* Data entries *
________
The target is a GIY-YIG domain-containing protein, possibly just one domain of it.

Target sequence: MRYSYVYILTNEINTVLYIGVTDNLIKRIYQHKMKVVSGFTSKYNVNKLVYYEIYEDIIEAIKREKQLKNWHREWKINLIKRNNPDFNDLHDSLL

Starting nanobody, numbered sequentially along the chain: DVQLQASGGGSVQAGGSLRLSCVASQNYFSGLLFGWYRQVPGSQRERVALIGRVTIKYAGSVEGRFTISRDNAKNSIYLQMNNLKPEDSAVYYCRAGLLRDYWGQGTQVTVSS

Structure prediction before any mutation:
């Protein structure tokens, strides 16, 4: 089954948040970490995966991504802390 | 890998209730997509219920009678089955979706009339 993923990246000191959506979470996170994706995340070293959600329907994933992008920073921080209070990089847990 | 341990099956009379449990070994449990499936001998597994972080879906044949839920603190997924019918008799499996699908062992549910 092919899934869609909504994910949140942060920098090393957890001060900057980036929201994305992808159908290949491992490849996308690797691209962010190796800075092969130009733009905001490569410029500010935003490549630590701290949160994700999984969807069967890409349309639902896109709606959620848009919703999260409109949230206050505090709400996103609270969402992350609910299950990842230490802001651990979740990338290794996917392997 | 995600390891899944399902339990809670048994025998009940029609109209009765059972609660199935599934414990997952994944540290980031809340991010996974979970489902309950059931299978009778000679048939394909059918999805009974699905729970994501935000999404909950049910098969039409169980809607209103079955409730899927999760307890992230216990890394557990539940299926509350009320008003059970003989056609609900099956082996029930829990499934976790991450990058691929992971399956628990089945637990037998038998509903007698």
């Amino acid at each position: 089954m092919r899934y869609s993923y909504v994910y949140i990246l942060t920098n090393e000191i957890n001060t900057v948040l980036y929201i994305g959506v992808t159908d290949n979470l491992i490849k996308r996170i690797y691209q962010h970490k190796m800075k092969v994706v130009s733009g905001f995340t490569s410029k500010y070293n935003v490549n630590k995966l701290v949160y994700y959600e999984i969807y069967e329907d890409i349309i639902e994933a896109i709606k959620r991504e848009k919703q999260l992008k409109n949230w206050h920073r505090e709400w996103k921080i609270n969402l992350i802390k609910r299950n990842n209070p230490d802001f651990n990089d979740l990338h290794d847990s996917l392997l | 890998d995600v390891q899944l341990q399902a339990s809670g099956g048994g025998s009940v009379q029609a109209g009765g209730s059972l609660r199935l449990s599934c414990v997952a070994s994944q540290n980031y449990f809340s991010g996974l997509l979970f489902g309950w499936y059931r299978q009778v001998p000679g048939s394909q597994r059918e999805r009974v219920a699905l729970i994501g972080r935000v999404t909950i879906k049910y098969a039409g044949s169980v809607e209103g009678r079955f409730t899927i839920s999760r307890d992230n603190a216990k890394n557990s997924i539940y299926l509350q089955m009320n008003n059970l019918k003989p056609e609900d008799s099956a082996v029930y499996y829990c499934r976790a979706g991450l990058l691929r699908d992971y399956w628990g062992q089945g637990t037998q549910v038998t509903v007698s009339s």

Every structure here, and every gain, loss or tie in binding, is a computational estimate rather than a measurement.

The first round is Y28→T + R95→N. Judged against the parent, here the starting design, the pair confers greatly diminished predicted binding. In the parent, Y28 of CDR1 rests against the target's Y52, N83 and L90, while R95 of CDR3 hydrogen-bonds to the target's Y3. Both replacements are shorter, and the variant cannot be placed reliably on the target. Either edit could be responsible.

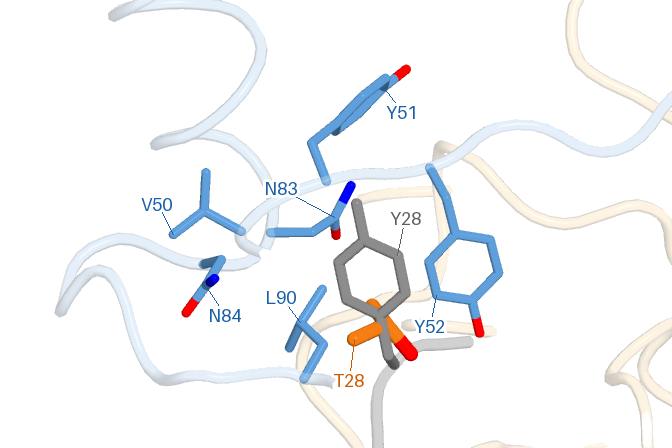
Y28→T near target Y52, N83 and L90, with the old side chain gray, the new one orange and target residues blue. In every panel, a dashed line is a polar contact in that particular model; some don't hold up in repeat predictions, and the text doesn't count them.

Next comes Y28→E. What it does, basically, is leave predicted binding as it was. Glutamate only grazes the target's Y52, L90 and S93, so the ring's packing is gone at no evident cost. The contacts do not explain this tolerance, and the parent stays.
________
Above this instruction are the records; retype exactly the lines from the one containing "Starting nanobody, numbered" up to and including the one containing "Structure prediction before".

* EXERCISE RESULT *
Starting nanobody, numbered sequentially along the chain: DVQLQASGGGSVQAGGSLRLSCVASQNYFSGLLFGWYRQVPGSQRERVALIGRVTIKYAGSVEGRFTISRDNAKNSIYLQMNNLKPEDSAVYYCRAGLLRDYWGQGTQVTVSS

Structure prediction before any mutation:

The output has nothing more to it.